Jennifer Barretta

Personal information
- Nickname: 9mm
- Born: October 26, 1968 (age 57) Philadelphia, Pennsylvania, U.S.
- Website: Official website

Pool career
- Sport: Pool

= Jennifer Barretta =

American pool player (born 1968)

Jennifer Barretta (born October 26, 1968), nicknamed "9mm," is an American pool player and television personality. In 2020, she achieved a ranking of No. 1 on the WPBA points list.

== Life and career ==
Barretta was born in Philadelphia, Pennsylvania. Before her pool career, she was an aspiring tennis player but found the sport too expensive when she moved to New York. After finding work as a fashion designer, she began playing pool in 1997 at the age of 29. She turned professional in 2003. By the start of 2005 she was 17 in the WPBA world rankings. In 2006, Barretta won the Empress Cup in Korea by defeating Ga Young Kim in the final. In 2011, she became the first woman to win an open event on the Predator Pro-Am Tour.

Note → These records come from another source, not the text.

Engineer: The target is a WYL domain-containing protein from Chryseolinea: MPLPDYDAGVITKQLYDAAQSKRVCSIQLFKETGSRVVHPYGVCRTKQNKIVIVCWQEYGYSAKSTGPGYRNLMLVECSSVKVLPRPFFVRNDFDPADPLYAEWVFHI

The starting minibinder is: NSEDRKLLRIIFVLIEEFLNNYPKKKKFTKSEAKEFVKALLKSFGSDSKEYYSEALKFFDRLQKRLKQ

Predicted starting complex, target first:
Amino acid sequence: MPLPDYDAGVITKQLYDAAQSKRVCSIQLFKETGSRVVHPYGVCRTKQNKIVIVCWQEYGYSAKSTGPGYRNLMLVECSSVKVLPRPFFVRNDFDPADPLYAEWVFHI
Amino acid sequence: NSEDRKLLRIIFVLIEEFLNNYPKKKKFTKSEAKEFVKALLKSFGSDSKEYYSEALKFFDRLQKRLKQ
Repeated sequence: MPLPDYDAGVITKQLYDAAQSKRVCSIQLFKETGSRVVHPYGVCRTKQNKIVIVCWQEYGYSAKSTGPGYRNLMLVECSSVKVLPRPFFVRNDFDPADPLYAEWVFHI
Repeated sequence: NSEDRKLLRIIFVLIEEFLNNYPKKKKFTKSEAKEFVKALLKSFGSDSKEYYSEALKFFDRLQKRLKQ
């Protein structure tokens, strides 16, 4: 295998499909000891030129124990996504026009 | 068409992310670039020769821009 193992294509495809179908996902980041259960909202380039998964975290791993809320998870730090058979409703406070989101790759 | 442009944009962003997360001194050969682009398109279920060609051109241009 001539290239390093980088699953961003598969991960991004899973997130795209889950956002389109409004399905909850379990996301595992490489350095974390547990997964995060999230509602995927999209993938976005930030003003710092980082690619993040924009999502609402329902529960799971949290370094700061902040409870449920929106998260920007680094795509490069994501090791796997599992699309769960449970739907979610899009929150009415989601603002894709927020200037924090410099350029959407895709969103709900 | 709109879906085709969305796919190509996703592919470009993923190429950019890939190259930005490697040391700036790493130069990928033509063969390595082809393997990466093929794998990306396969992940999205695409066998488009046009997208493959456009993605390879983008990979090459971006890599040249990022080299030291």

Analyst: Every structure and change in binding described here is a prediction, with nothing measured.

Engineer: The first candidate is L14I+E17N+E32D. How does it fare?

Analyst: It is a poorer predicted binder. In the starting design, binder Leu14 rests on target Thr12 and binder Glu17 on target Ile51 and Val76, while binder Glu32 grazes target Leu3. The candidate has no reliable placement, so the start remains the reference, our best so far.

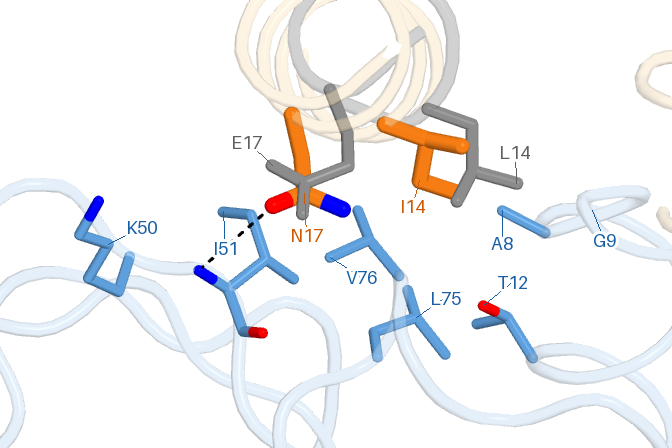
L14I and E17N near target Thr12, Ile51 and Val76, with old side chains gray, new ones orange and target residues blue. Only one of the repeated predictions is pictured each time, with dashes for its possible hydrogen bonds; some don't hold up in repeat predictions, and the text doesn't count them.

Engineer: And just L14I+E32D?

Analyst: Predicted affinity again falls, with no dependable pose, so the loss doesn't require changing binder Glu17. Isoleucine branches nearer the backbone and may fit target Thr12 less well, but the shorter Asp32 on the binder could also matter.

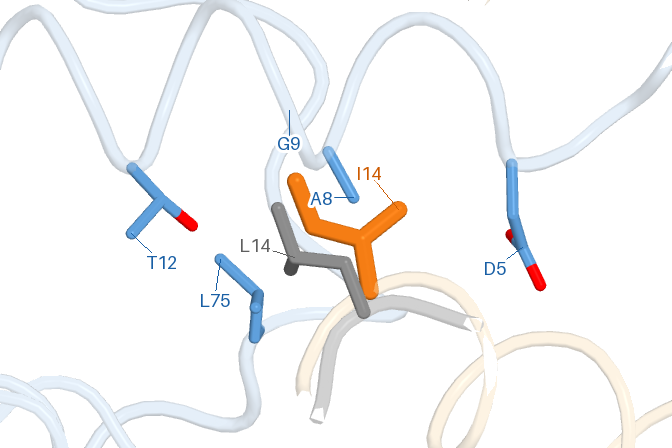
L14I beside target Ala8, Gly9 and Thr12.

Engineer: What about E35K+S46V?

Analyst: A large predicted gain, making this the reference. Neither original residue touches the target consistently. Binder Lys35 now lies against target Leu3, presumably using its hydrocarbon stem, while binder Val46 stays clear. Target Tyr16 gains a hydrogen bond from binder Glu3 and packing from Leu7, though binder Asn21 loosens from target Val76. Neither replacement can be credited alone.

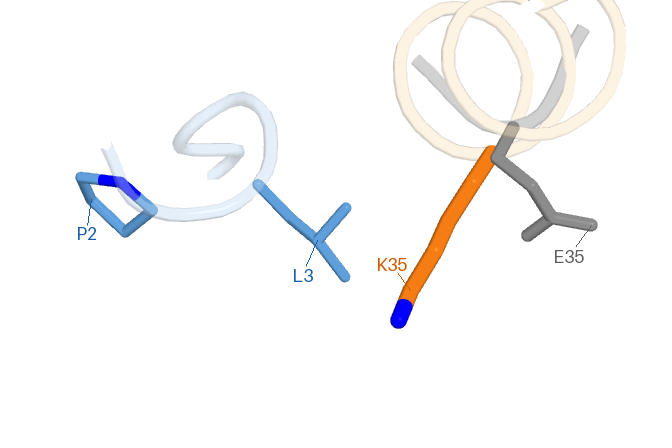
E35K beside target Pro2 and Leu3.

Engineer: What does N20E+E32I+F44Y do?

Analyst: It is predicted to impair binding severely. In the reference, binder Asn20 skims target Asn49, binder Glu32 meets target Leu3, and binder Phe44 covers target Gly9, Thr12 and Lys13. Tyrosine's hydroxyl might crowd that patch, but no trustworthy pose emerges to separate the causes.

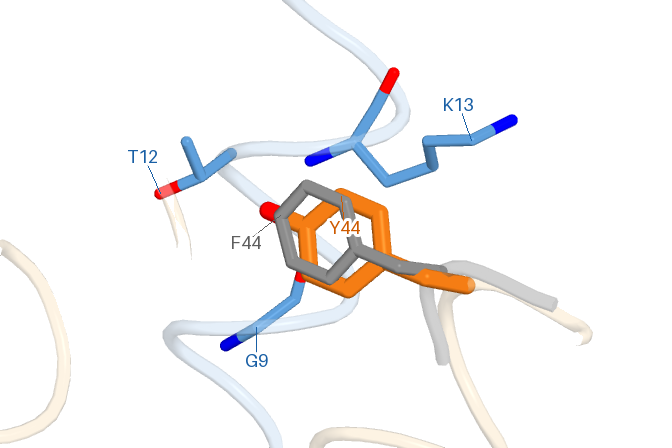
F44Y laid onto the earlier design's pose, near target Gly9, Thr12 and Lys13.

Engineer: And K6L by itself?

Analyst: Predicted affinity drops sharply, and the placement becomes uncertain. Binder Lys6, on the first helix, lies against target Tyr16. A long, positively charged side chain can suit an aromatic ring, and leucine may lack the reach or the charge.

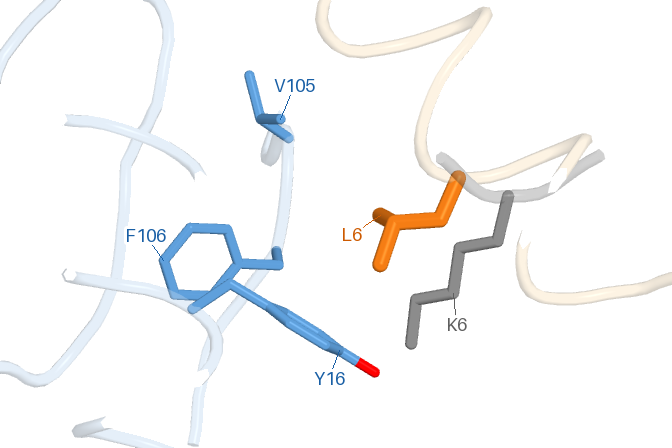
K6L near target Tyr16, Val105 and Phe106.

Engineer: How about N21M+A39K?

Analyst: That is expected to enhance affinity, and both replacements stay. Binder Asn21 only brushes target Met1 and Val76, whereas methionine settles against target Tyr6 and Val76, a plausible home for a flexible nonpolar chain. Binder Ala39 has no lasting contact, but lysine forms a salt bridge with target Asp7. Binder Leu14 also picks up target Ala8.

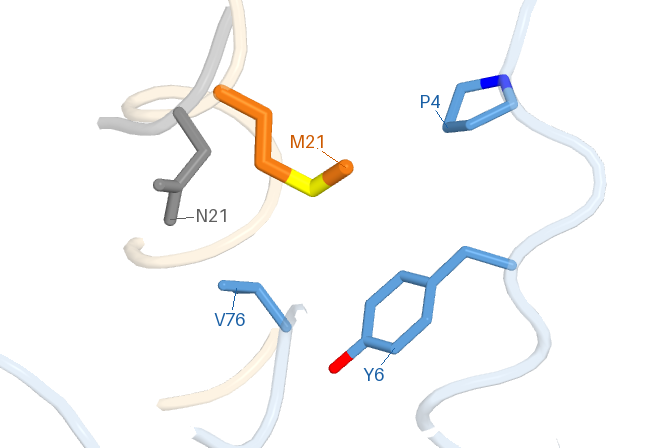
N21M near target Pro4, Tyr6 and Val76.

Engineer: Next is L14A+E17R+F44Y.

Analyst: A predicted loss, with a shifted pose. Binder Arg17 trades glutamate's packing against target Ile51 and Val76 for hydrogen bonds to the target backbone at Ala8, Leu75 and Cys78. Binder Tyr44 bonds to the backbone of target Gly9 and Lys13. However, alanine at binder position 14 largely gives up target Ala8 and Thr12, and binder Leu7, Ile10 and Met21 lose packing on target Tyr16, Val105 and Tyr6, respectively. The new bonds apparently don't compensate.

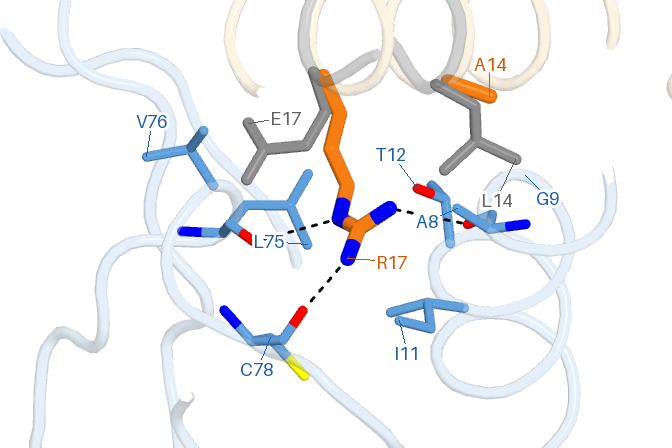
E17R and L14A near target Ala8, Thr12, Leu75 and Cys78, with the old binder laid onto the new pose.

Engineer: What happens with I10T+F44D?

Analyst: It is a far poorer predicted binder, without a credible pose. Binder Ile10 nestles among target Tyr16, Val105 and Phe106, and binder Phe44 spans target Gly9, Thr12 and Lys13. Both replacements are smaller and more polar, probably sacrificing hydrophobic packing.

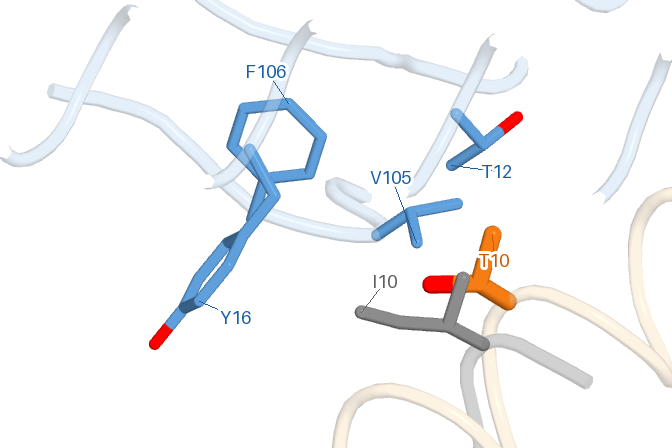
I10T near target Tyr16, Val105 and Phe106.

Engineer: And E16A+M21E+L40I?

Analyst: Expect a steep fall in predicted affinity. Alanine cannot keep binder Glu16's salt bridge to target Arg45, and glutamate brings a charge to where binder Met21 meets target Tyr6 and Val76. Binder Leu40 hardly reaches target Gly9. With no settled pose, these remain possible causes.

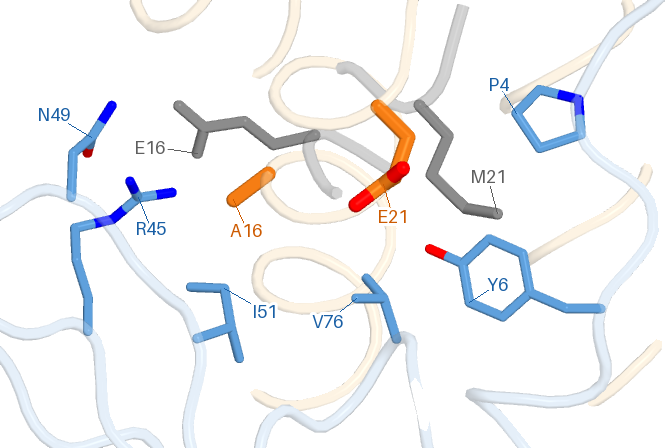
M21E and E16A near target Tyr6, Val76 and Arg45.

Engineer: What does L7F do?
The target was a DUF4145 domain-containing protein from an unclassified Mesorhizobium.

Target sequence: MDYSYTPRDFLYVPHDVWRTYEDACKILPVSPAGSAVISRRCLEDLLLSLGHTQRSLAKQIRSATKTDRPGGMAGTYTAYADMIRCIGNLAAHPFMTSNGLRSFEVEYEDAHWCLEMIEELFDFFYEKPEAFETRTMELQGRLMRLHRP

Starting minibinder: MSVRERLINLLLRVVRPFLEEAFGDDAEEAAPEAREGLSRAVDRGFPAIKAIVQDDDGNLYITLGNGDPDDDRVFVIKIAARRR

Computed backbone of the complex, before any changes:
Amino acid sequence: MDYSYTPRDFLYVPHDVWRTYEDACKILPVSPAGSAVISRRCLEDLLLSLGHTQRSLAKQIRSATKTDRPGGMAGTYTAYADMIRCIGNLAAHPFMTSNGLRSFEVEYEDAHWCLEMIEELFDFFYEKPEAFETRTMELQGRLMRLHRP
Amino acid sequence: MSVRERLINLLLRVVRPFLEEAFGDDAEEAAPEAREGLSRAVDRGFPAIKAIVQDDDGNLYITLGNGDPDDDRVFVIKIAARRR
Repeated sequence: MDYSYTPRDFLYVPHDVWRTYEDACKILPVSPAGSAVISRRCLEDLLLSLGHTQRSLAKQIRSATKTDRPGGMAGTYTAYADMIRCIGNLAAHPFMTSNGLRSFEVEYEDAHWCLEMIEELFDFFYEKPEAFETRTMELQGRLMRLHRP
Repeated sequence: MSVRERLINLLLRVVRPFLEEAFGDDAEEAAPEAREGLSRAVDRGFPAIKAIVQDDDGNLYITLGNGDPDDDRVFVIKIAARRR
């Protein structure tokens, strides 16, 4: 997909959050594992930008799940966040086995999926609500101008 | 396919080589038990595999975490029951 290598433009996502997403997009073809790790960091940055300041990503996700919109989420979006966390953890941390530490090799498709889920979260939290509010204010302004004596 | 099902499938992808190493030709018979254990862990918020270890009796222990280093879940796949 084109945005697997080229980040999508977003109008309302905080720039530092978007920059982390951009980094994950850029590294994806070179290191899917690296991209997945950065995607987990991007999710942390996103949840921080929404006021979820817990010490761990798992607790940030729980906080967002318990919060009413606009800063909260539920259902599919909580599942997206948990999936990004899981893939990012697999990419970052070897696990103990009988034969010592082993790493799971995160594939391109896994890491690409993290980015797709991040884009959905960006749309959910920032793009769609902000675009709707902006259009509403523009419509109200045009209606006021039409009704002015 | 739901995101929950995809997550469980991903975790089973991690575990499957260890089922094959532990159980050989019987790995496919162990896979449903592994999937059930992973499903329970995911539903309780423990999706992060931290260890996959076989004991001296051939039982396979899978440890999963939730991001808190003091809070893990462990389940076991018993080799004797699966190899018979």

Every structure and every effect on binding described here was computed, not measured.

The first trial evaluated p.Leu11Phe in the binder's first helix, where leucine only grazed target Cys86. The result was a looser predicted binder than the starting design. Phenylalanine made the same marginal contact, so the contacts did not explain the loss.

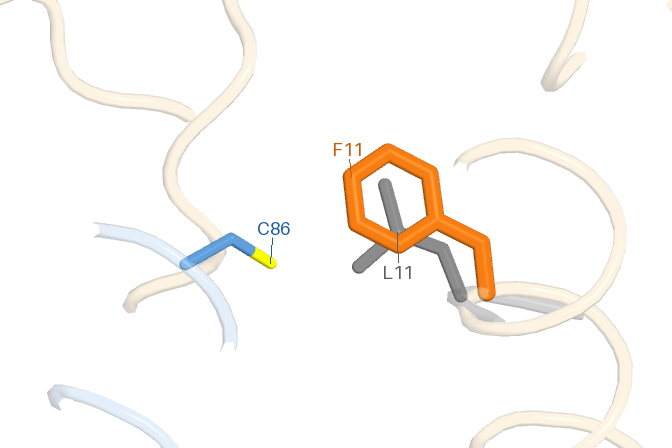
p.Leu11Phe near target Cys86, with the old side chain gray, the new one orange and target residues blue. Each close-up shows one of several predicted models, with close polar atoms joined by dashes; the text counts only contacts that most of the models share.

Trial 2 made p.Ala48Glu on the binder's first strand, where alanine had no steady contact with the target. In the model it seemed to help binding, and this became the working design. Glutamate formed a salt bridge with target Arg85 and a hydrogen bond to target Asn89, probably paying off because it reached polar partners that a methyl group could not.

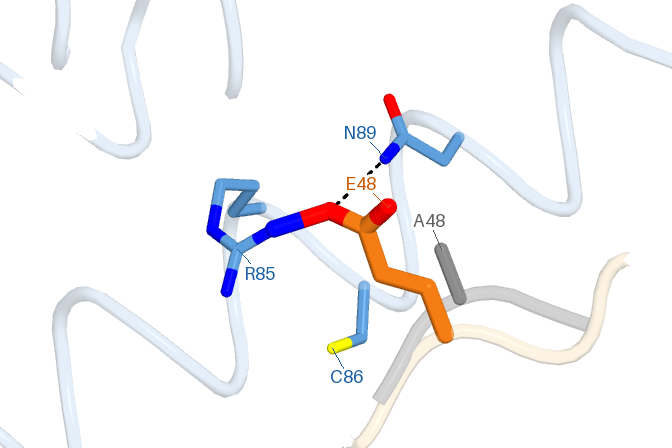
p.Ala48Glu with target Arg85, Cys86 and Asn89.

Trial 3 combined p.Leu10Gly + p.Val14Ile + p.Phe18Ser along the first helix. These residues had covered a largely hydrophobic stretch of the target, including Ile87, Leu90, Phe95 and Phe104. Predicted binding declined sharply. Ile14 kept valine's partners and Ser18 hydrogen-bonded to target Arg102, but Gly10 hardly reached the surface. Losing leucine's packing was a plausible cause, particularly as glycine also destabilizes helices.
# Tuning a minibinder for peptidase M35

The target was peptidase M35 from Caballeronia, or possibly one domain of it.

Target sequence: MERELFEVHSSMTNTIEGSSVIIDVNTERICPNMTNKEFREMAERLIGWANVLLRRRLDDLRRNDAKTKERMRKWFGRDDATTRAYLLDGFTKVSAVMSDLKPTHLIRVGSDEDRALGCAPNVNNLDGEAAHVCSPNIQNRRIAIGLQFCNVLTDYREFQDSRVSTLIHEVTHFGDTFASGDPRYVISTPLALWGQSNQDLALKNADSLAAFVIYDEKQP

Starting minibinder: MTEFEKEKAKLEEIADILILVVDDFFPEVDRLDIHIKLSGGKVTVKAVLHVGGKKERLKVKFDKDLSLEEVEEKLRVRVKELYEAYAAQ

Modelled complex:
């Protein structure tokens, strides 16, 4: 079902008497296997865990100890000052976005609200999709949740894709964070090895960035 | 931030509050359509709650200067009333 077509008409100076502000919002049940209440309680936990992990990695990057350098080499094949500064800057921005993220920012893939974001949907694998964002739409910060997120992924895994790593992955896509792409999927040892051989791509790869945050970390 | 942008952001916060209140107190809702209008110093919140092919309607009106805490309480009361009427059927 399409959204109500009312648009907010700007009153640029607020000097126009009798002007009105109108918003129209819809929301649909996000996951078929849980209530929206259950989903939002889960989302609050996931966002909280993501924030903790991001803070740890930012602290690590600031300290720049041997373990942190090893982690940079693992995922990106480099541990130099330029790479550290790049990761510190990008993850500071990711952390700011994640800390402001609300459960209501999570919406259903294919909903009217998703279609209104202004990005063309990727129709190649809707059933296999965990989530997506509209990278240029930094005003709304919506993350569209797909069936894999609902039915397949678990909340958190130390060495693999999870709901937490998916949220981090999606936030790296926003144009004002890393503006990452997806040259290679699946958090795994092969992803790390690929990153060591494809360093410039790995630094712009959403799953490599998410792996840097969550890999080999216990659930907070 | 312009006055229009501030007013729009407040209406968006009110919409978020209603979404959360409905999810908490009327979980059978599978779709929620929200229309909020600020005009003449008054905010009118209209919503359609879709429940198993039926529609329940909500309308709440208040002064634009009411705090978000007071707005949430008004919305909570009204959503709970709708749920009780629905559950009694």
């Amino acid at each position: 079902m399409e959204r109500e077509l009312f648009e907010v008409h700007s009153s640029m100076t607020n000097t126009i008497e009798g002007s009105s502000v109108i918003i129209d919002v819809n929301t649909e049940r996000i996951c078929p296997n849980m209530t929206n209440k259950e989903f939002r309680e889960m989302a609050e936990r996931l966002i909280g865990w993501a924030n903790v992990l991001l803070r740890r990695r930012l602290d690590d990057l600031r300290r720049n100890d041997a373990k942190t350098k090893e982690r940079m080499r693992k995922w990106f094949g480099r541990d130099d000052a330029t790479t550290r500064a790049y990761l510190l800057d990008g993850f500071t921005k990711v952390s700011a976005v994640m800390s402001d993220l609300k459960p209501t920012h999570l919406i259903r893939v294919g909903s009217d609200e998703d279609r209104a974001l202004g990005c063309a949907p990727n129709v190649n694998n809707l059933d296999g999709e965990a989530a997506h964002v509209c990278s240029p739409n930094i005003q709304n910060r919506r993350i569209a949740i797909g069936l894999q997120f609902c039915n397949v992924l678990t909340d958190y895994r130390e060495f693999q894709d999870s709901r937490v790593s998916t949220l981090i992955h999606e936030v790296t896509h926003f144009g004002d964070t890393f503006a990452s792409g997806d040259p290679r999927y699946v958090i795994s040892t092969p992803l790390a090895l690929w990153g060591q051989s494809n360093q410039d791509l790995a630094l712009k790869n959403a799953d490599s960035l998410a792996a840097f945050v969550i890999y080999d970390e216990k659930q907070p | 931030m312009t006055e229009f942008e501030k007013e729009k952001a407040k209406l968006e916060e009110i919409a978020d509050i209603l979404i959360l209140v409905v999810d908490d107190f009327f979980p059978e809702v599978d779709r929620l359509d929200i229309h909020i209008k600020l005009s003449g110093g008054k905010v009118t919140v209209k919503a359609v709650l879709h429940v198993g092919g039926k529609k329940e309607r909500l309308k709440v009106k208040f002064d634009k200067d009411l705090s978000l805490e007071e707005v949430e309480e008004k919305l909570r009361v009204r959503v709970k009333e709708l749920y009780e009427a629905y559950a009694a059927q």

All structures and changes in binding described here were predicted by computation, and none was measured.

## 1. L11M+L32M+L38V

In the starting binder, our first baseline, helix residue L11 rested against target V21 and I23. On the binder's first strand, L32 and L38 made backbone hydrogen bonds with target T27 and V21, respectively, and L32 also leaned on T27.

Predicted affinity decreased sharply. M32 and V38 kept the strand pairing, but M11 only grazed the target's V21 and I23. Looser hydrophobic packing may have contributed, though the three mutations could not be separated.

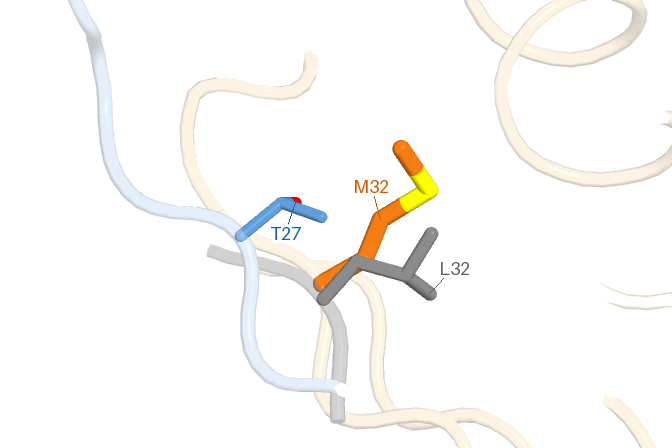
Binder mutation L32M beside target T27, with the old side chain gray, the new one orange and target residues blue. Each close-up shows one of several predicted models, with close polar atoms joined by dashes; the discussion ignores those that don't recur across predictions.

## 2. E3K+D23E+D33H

In 2020, Barretta reached the final of the WPBA Virtual 9‑Ball Ghost Challenge, finishing second to Kelly Fisher. In January 2020, she became number one on the WPBA points list after finishing runner-up to Fisher at the WPBA Ashton Twins Classic. As of 2025, Jennifer Barretta is listed among the Women's Professional Billiard Association's Elite Pros.

== Achievements ==
- 2011 - Wins Predator Pro-Am Tour event
- 2020 - Reached the No. 1 spot on the WPBA points list

== Media ==
Barretta appeared as an actress in the 2012 sports drama film 9-Ball as "Gail", which also featured Jeanette Lee. She appeared in the reality television series The Hustlers (2012–2013). She has been featured in magazines such as Maxim, Playboy, Sports Illustrated, FHM, ESPN, and Cigar Aficionado.